New York – 2026 könnte zum Rekordjahr für hochfliegende Börsengänge werden: Neben den auf Künstliche Intelligenz (KI) spezialisierten US-Unternehmen OpenAI und Anthropic strebt auch Elon Musks Raumfahrtfirma SpaceX den Gang aufs Parkett an – wenn auch mit Milliardenverlusten.
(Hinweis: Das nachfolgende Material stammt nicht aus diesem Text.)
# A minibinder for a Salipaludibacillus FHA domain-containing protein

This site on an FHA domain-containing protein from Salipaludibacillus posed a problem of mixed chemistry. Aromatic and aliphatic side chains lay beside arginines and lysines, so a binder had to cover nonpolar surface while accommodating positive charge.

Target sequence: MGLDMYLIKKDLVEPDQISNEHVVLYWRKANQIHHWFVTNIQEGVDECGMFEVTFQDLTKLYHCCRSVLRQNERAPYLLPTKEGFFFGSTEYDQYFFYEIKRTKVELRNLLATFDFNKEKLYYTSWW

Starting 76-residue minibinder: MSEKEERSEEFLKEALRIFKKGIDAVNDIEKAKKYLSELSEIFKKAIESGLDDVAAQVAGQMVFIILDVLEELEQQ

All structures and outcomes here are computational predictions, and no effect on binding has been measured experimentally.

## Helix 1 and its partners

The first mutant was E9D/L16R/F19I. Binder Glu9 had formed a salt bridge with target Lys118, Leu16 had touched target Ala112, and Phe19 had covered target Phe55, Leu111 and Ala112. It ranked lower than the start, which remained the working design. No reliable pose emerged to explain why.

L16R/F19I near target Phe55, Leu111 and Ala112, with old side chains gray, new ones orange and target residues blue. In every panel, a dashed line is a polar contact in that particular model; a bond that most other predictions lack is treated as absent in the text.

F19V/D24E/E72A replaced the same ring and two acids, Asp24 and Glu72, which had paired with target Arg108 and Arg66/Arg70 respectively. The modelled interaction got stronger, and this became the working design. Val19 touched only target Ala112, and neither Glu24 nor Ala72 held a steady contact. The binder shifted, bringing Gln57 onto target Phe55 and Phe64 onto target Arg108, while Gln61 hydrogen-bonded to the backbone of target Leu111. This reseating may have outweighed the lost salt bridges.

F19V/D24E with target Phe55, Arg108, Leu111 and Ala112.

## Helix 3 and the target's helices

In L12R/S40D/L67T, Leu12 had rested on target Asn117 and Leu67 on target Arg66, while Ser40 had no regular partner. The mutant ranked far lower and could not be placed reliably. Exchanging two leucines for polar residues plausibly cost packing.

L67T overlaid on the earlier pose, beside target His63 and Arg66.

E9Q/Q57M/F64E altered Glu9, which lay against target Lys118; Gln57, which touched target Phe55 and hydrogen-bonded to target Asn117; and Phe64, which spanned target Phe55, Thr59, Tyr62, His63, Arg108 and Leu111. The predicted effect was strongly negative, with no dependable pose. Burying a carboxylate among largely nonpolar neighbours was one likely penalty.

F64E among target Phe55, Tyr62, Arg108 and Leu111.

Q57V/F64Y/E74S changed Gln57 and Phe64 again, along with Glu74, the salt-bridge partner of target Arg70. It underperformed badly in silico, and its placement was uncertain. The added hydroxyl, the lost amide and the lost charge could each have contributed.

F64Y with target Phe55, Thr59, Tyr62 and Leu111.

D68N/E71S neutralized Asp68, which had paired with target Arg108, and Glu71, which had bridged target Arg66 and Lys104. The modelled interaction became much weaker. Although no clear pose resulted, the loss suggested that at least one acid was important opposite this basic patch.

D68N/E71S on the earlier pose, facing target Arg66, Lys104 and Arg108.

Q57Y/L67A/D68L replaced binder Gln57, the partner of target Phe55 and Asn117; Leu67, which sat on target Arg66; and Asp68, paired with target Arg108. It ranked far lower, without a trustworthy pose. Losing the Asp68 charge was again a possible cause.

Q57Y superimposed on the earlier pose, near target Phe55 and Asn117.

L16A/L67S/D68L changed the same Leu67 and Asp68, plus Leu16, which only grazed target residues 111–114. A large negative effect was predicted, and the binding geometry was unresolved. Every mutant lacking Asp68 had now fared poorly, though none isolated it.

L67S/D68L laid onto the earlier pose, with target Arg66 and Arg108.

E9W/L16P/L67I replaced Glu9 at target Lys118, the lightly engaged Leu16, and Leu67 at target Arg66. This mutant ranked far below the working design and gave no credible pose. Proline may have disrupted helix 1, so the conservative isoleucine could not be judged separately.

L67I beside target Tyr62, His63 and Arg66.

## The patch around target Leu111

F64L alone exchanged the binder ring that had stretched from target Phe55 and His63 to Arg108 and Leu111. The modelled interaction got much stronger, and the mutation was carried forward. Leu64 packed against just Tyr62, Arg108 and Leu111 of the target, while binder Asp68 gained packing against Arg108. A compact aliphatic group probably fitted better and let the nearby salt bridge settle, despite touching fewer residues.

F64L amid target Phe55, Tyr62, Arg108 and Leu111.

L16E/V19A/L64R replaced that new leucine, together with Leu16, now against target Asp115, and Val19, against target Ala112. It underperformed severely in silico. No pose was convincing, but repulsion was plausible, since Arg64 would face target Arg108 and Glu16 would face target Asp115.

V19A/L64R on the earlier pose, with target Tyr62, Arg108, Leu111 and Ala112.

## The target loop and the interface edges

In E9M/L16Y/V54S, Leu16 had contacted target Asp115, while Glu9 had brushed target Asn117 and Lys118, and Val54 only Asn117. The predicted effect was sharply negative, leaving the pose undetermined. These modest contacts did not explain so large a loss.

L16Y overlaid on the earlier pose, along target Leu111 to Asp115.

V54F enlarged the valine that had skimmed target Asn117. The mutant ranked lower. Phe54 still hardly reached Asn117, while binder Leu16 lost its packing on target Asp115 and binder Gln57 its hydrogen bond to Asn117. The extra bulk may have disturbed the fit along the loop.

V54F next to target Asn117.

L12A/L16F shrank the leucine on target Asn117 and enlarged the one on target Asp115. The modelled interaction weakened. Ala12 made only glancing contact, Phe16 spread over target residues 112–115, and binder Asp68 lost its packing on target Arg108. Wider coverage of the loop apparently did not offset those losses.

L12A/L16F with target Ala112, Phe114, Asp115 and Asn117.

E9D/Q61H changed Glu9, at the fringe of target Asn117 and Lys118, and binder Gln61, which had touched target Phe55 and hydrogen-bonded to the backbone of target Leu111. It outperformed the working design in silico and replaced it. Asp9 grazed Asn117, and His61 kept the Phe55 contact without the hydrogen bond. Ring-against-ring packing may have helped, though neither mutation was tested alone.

Laut dem von der US-Börsenaufsicht SEC veröffentlichten Börsenprospekt des Konzerns erzielte SpaceX im vergangenen Jahr einen Umsatz von 18,7 Milliarden Dollar (umgerechnet knapp 16,1 Milliarden Euro) und damit weniger als beispielsweise die Dax-Unternehmen Heidelberg Materials oder Adidas. Zugleich verbuchte SpaceX angesichts massiver Investitionen in Künstliche Intelligenz und in die Entwicklung von Raketen der nächsten Generation einen operativen Verlust von 2,6 Milliarden Dollar.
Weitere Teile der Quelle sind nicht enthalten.